Réécouter Beethoven comme à son époque et après, du vivant de Berlioz
par exemple (Paris, 1828) qui s’enthousiasme à la Société des concerts
du Conservatoire, n’est pas une mince affaire. Retrouver la couleur
orchestrale comme les sonorités de l’époque Beethovénienne et
romantique n’est qu’un prétexte qui certes est déjà honorable. Mais ici
les moyens servent une autre fin, poétique, esthétique, philosophique:
retrouver dans sa texture d’origine, la violence de la musique, le
souffle originel de sa portée révolutionnaire. Outre le choix des
instruments, ce sont les données stratégiques du style: tempos, nuances
dynamiques, diapason (440 hz)… comme également le nombre de musiciens
(historiquement entre 40 et 50, sauf pour la IXème, plus ambitieuse)

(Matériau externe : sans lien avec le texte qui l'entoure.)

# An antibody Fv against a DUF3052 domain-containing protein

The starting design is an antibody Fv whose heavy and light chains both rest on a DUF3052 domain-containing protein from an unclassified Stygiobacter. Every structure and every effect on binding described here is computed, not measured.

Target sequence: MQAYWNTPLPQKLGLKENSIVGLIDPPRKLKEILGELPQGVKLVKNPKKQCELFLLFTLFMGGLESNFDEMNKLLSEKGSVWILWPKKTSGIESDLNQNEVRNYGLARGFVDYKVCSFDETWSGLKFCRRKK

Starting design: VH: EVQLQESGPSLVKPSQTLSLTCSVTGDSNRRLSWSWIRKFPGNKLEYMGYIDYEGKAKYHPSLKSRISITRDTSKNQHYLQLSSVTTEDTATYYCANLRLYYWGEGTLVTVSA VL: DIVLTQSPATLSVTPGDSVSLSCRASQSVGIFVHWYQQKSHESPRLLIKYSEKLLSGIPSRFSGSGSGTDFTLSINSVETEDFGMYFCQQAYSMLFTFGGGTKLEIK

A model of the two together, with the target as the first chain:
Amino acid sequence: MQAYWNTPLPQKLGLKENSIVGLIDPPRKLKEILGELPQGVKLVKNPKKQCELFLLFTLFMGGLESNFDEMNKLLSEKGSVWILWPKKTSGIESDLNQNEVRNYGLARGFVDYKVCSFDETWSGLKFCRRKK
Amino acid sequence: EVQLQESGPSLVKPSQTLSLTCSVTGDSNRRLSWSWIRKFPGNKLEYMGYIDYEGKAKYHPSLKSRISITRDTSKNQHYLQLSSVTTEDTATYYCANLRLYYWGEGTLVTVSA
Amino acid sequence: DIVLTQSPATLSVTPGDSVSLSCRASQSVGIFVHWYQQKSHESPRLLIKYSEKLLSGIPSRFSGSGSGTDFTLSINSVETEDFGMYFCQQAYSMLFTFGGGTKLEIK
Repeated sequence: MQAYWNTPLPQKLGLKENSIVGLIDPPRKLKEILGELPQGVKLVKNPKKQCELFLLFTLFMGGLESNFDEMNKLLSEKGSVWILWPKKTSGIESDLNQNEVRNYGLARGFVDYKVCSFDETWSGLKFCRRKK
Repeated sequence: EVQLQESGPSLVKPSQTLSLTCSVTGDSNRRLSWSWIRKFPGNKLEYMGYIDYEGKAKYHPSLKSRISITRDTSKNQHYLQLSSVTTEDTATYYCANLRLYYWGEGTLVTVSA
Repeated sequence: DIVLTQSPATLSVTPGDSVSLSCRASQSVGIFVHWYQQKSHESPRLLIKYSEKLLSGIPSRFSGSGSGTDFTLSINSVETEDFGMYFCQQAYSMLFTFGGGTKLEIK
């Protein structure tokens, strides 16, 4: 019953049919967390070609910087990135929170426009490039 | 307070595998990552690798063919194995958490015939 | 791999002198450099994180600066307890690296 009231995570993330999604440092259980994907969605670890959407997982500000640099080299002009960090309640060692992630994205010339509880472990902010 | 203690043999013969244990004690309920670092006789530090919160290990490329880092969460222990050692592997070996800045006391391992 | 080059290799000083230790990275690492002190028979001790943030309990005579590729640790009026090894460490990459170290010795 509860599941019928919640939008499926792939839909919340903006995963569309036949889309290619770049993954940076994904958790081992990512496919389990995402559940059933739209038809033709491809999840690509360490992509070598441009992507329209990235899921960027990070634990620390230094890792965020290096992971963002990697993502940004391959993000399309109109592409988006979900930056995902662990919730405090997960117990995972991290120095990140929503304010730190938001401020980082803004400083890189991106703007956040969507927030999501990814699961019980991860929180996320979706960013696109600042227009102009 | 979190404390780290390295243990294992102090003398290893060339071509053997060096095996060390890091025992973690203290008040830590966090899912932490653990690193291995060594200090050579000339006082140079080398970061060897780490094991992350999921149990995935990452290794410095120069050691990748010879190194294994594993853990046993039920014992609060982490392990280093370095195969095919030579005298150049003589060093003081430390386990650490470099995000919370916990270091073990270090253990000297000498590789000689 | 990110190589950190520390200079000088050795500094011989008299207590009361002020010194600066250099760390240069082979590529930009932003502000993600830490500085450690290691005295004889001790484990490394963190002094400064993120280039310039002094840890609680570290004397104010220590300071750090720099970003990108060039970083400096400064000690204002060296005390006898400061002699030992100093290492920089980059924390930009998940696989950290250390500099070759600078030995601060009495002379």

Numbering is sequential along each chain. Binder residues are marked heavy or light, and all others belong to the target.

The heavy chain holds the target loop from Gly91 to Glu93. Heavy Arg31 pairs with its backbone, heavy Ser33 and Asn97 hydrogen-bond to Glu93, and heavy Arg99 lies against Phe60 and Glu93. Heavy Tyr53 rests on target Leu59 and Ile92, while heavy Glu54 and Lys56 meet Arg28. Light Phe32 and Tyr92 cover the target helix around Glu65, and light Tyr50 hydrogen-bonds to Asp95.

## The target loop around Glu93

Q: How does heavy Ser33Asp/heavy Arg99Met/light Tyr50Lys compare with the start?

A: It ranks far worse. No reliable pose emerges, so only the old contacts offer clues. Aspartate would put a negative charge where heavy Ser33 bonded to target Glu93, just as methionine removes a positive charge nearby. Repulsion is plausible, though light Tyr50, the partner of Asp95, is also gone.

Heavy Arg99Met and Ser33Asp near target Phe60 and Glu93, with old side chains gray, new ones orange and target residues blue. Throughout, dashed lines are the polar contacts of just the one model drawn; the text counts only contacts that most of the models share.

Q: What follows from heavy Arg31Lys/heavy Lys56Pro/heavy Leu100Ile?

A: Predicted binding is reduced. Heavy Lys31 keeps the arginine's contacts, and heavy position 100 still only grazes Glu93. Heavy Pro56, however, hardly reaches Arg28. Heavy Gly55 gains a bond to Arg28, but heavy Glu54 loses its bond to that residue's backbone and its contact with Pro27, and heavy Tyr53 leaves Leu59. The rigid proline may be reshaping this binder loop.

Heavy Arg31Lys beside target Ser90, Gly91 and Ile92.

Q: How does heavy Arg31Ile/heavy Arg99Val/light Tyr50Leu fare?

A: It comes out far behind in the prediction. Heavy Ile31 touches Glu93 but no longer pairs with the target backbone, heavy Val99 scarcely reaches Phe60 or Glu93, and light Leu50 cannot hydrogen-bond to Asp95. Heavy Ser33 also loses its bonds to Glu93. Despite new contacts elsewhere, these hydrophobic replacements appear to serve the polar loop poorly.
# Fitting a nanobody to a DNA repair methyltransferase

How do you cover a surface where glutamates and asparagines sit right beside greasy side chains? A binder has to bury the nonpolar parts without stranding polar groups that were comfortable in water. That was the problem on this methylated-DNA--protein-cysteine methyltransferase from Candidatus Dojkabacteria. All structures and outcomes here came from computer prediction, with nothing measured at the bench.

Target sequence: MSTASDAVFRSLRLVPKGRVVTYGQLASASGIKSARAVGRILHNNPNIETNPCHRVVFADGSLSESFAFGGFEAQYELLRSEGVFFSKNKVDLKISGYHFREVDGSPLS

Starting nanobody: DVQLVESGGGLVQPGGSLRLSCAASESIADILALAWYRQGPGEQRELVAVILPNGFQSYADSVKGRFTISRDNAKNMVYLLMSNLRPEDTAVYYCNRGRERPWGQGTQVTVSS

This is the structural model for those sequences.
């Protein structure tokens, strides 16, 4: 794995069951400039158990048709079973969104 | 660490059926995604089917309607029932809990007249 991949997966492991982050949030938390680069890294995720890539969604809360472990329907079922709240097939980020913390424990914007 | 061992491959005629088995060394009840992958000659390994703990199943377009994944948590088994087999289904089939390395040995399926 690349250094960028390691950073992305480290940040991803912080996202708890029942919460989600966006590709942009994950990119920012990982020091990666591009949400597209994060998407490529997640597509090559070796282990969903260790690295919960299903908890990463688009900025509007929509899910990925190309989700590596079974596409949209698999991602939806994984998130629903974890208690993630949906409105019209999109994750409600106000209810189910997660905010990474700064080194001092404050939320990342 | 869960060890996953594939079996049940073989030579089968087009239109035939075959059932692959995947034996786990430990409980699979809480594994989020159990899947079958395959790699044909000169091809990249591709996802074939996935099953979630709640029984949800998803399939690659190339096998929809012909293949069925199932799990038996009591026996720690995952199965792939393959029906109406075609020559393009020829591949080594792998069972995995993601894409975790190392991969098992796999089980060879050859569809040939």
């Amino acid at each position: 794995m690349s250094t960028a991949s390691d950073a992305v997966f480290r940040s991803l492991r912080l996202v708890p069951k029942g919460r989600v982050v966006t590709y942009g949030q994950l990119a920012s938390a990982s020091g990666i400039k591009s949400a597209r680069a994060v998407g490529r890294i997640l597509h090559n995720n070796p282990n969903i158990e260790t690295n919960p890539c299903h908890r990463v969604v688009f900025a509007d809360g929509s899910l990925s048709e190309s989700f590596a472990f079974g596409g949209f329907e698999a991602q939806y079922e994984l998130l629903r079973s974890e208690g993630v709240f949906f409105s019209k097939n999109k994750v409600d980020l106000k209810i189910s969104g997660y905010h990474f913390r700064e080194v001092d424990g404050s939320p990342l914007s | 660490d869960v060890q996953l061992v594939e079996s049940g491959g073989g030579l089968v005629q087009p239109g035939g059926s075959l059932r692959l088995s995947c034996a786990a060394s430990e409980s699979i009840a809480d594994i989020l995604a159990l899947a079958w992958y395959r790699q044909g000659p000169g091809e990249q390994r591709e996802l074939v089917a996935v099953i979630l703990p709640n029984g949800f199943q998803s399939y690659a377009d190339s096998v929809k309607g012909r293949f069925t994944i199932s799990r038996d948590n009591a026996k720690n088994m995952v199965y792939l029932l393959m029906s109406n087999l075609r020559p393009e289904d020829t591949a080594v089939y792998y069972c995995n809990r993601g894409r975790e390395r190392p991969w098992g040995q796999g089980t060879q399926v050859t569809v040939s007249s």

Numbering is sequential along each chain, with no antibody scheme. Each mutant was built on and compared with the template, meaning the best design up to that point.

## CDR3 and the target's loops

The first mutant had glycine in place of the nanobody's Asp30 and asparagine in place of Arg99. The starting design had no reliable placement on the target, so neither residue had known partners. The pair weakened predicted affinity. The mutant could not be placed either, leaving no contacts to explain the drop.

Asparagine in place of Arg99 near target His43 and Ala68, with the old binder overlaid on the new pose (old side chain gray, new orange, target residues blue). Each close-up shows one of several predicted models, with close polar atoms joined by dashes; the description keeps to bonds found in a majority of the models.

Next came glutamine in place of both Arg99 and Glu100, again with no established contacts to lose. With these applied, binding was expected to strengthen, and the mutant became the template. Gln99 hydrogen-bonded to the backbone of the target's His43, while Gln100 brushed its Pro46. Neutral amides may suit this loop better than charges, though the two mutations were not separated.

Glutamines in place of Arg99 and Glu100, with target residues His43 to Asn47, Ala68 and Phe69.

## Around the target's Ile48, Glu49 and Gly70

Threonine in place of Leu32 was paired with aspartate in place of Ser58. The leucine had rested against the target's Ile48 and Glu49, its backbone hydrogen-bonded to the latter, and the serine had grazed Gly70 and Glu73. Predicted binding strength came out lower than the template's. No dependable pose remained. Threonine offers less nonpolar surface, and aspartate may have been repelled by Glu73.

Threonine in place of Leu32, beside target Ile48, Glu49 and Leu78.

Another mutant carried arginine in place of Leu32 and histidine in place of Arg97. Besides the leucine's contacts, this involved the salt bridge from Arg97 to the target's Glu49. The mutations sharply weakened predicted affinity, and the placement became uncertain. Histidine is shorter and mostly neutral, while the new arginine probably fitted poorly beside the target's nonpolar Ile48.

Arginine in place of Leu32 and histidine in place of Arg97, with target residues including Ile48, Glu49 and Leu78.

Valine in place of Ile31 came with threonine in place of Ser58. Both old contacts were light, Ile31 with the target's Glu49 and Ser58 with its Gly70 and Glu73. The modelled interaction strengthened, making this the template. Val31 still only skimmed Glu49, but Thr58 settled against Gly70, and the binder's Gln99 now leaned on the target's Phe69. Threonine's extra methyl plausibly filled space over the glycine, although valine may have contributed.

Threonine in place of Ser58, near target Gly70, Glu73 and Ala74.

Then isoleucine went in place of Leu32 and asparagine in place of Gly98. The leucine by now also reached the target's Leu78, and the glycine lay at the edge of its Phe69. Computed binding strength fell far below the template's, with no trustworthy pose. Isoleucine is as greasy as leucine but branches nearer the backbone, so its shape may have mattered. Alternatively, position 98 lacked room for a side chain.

… déduit par la connaissance exacte des salles viennoises (jusqu’à
3.000 places) dans laquelle et pour lesquelles Beethoven a composé ses
symphonies…
Violence du son romantique
En matière de tempi, les indications d’Immerseel (suiveur de Gardiner
et de Norrington à ce sujet) sont nettes: il convient de cesser de
jouer les partitions de façon aussi lente. De tels tempos ralentis,
« boursoufflés », porteurs de cette ampleur et de ce pathos romantisants,
sont inconcevables pour les instruments de l’époque de Beethoven
(cordes aux gestes courts). Même les chanteurs souffrent dans la IXème
Symphonie de ce point de vue.
Au
coeur de la démarche du chef, il y a le choix des instruments requis.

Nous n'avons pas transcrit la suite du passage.